For this reason, this method is unique, unlike the original prefetch that will be performed in an information processing apparatus that employs a future advance control method or the prefetch that is performed using idle time of advance control. Second, it exhibits an excellent prefetch effect for instructions with long operands or multiple operands. That is, decimal instructions, instructions that handle characters, control instructions used in operating systems, etc. often have long operands spanning multiple operands. The present invention allows the timing of issuing a prefetch request to be easily selected during the execution of such an instruction. Third, the length of the operand to be prefetched can be arbitrarily selected. That is, in the present invention, since a prefetch request is issued during the execution of an individual instruction, it is possible to prefetch an operand of a length suitable for that instruction. Fourth, the probability that prefetched data will be used is extremely high.

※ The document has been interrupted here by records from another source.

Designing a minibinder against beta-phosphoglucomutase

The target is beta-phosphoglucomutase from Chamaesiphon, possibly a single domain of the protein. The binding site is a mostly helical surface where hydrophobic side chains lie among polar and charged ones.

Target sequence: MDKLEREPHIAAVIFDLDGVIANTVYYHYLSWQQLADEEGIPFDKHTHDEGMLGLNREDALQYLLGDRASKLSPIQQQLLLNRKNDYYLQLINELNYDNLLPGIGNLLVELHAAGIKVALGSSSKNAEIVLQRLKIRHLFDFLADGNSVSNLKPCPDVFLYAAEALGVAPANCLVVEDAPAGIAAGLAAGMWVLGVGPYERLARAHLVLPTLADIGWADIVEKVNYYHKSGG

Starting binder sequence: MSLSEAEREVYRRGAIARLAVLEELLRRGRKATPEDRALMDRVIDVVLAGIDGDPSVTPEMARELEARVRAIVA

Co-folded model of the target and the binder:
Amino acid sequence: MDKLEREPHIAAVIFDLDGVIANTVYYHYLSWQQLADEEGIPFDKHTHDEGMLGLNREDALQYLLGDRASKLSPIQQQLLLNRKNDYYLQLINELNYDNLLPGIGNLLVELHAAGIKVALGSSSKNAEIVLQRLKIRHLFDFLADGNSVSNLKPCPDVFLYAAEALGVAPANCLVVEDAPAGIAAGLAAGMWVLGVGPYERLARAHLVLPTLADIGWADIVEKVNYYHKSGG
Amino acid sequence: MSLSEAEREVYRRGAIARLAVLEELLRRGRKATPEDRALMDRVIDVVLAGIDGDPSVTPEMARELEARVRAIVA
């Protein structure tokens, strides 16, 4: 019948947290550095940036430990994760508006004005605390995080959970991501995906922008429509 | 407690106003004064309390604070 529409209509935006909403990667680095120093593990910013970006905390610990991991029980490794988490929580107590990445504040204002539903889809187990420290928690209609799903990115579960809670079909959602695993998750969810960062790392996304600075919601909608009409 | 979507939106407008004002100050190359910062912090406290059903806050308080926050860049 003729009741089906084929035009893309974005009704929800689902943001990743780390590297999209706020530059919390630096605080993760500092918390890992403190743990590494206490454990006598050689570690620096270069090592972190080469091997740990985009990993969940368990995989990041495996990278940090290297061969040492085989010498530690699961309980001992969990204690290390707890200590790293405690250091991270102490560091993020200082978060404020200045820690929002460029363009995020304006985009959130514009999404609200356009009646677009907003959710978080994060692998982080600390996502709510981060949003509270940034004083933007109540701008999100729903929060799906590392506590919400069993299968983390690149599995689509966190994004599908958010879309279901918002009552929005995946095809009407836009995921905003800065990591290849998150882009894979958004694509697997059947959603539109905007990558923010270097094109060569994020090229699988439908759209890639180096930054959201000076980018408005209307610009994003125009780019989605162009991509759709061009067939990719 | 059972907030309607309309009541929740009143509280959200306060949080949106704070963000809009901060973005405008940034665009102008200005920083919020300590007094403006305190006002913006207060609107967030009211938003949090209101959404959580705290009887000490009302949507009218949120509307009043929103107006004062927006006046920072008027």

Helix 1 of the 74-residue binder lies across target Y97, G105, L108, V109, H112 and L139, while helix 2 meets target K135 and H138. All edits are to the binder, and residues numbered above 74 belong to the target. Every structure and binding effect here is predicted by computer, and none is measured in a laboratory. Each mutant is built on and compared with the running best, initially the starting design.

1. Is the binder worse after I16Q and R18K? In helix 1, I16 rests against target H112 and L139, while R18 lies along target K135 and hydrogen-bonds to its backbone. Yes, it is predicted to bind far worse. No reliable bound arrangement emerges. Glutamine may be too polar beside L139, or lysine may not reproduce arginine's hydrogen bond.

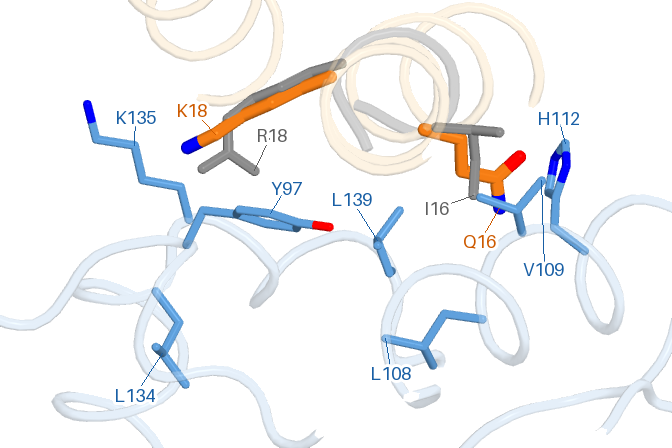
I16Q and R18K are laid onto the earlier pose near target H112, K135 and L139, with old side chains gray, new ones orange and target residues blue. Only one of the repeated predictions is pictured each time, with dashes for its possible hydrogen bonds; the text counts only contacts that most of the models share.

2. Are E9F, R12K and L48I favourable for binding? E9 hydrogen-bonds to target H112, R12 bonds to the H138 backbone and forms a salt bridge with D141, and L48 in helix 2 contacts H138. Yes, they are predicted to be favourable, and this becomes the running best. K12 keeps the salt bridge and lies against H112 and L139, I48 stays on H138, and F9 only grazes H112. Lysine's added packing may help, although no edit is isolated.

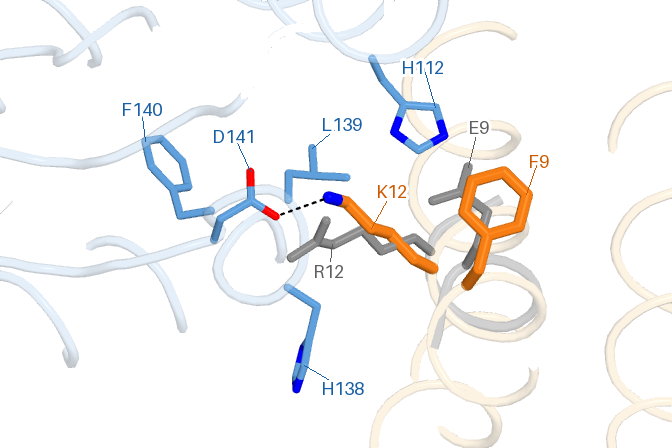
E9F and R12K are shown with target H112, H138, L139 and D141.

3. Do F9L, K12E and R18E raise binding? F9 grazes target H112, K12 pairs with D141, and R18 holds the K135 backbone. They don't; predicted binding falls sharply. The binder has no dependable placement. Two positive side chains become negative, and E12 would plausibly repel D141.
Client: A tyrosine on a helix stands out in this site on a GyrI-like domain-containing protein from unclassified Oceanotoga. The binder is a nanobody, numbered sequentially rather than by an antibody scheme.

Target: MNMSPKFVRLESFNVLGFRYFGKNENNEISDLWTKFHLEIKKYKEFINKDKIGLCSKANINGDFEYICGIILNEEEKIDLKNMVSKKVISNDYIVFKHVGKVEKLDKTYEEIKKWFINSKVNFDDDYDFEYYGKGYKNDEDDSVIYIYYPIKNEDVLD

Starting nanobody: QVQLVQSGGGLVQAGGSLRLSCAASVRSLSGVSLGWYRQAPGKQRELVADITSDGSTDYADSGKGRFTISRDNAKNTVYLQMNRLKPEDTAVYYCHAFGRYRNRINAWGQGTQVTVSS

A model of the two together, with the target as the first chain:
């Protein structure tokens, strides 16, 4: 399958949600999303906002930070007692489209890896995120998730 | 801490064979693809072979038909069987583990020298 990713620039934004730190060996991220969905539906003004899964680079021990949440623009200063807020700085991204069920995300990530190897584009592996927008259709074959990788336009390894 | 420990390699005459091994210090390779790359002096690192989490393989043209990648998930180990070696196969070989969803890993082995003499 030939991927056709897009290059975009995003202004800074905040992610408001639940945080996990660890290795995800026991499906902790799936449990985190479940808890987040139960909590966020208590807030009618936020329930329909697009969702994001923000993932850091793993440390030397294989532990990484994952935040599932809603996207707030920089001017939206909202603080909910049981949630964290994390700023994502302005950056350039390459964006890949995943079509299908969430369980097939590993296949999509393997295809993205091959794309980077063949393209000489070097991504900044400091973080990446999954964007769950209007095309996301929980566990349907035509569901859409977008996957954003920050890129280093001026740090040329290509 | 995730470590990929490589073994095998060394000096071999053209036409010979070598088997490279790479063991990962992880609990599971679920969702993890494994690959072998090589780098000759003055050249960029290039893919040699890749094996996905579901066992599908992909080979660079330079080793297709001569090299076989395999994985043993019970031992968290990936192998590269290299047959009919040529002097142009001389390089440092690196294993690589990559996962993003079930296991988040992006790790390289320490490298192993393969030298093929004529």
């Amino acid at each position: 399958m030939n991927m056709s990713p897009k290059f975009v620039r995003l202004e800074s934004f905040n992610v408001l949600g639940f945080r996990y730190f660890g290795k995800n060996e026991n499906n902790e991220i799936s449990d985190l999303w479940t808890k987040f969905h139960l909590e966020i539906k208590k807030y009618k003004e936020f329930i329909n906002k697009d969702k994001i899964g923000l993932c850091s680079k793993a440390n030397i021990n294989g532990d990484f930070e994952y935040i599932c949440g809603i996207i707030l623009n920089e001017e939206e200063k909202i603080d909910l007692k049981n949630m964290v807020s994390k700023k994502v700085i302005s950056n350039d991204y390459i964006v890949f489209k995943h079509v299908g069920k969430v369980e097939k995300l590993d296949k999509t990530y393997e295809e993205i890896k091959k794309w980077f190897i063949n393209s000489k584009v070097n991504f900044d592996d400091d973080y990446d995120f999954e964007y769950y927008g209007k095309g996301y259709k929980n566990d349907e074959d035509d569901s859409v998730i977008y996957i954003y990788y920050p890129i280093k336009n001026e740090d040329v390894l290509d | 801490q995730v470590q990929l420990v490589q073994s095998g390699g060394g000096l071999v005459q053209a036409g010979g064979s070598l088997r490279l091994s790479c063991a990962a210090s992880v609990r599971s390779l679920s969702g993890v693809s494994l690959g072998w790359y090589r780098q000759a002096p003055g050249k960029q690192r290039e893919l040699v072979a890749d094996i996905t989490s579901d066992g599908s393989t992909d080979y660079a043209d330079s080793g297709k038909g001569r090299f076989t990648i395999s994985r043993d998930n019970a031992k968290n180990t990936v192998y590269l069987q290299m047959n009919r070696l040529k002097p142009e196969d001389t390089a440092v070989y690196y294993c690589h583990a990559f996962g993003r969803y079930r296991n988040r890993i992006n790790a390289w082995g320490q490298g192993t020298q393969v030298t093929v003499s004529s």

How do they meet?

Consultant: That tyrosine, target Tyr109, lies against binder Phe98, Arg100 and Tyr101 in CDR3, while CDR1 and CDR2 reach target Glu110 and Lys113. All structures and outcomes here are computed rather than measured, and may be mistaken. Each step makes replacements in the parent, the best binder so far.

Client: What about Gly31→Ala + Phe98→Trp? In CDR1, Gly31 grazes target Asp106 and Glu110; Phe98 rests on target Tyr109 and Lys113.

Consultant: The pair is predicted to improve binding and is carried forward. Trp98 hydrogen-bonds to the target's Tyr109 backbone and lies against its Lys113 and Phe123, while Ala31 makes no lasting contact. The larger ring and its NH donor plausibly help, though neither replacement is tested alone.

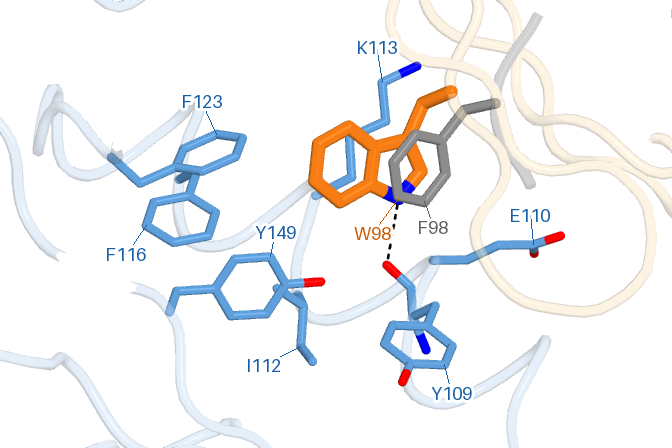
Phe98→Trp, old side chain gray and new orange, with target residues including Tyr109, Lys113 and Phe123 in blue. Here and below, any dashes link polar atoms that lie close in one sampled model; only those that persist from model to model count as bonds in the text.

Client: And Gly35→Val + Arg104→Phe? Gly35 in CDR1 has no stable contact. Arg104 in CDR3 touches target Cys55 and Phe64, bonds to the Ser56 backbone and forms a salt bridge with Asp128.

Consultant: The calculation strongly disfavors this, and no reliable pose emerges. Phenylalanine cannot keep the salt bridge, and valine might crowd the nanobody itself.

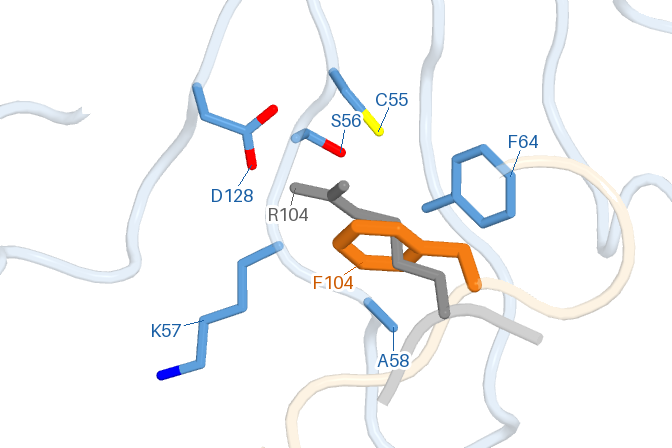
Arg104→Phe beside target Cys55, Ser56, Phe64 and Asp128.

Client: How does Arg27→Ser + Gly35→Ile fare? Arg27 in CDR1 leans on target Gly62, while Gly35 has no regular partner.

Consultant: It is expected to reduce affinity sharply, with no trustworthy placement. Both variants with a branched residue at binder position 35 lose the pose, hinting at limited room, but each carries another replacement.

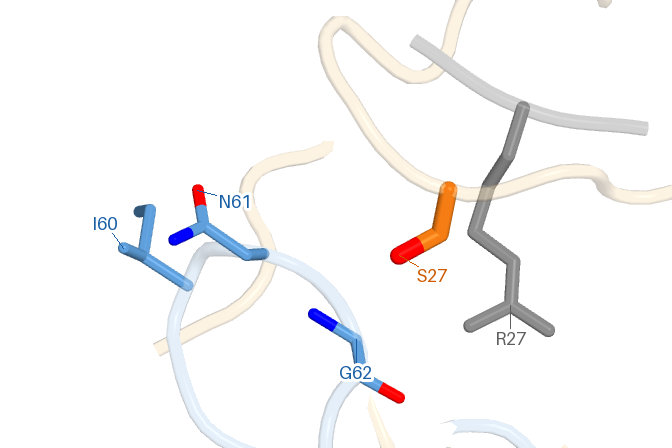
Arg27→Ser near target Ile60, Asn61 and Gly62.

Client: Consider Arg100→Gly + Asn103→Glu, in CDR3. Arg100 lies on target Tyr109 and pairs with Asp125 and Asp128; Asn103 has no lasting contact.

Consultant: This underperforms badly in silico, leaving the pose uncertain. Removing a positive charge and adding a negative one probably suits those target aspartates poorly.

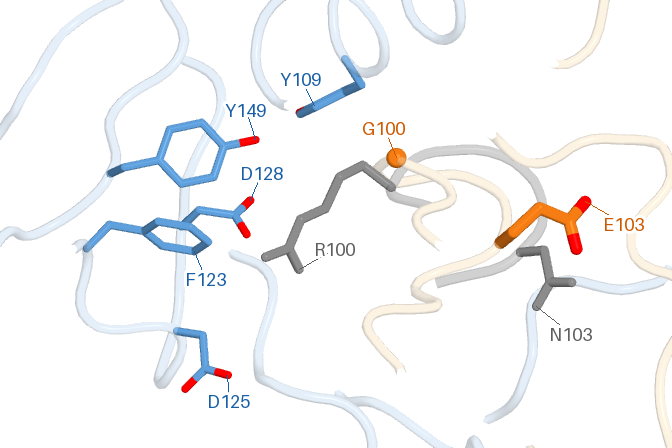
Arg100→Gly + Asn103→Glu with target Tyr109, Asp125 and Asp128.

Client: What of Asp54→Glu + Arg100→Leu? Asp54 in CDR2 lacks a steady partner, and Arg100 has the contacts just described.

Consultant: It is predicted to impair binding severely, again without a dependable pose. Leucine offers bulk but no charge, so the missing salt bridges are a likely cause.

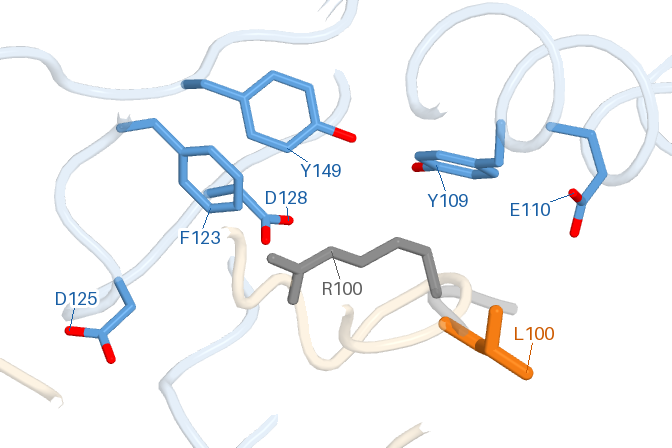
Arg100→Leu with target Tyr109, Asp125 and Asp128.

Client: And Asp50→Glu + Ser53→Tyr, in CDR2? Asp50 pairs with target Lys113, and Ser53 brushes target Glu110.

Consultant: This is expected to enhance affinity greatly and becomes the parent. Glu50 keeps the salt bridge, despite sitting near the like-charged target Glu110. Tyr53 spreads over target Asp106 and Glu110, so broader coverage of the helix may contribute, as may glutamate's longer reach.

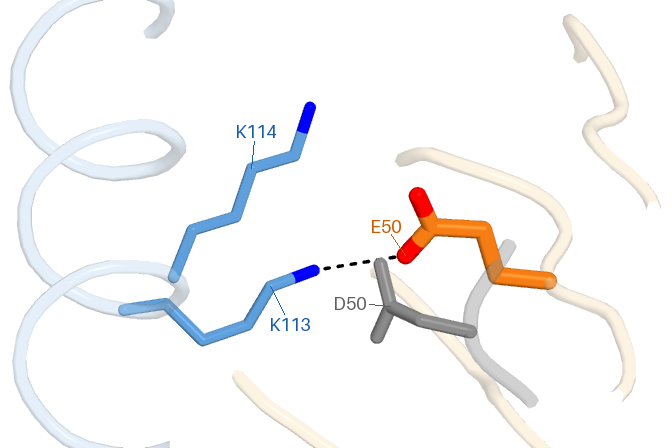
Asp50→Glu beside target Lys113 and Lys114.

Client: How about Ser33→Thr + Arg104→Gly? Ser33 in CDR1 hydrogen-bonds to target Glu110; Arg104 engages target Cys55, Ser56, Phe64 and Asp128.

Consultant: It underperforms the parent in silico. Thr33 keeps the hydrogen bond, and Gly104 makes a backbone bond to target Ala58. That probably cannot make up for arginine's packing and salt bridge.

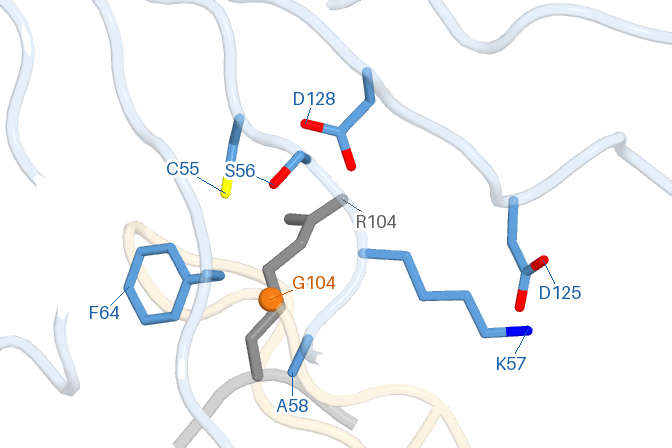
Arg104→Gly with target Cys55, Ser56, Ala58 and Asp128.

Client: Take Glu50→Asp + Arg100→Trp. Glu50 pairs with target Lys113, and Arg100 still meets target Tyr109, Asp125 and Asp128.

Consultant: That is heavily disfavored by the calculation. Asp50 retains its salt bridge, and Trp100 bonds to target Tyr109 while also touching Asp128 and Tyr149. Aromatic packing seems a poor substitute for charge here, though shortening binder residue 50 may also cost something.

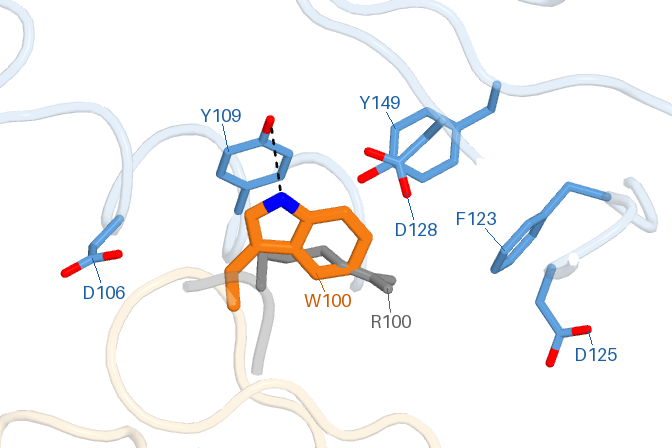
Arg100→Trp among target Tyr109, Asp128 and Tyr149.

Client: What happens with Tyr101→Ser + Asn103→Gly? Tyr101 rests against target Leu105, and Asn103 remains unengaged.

In the case of a prefetch performed in conventional advance control, if a branch by a branch instruction is unexpected, the previously issued prefetch may become meaningless. However, in the present invention, since a prefetch request is generated for data that will be needed in the near future during the execution of an instruction, the probability that the prefetched data will be used is extremely high.

Fifth, even if a new data transfer request occurs to the same block in the cache memory before the data transfer is completed, which also involves a prefetch request command, double access to the same block in the main memory should be prevented. I can do it.

[Brief explanation of the drawing]

FIG. 1 is a block diagram of an information processing device to which the prefetch operation of the present invention is applied, FIG. 2 is a diagram showing an embodiment of a format requiring the prefetch operation of the present invention, and FIG. 4 is a timing diagram illustrating pre-IJ fetch processing in the instruction format shown in FIG. 2, and FIG. 5 is a timing diagram illustrating other prefetch processing. , FIG. 6 is a diagram showing an embodiment of the cache directory 1 applied to the prefetch processing of the present invention, and FIG. 7 is a flowchart showing the operating procedure of the information processing apparatus of FIG. 1 having the cache directory 1 of FIG. 6. It is. 10...Main memory, 11...Cache memory, 12...
...Arithmetic control section, 13...Instruction control section, 1
4. ．．・．． ...Memory access control unit. O figure O Z figure Gummy Zuko 4 figure next 5 figure next 6 figure next 7 figure

Claims (1)

[Claims] 1. A main memory, a cache memory that stores data associated with this main memory in blocks, an instruction that processes long operands or operands that exist in multiple locations, and a If the data of the operand to be executed does not exist in the cache memory, a prefetch means stores the data of the operand from the main memory to the cache memory by block transfer; The data prefetch is characterized by comprising means for causing processing of the data transfer request to wait until block transfer to the cache memory by the prefetch means is completed when a new data transfer request is generated. method.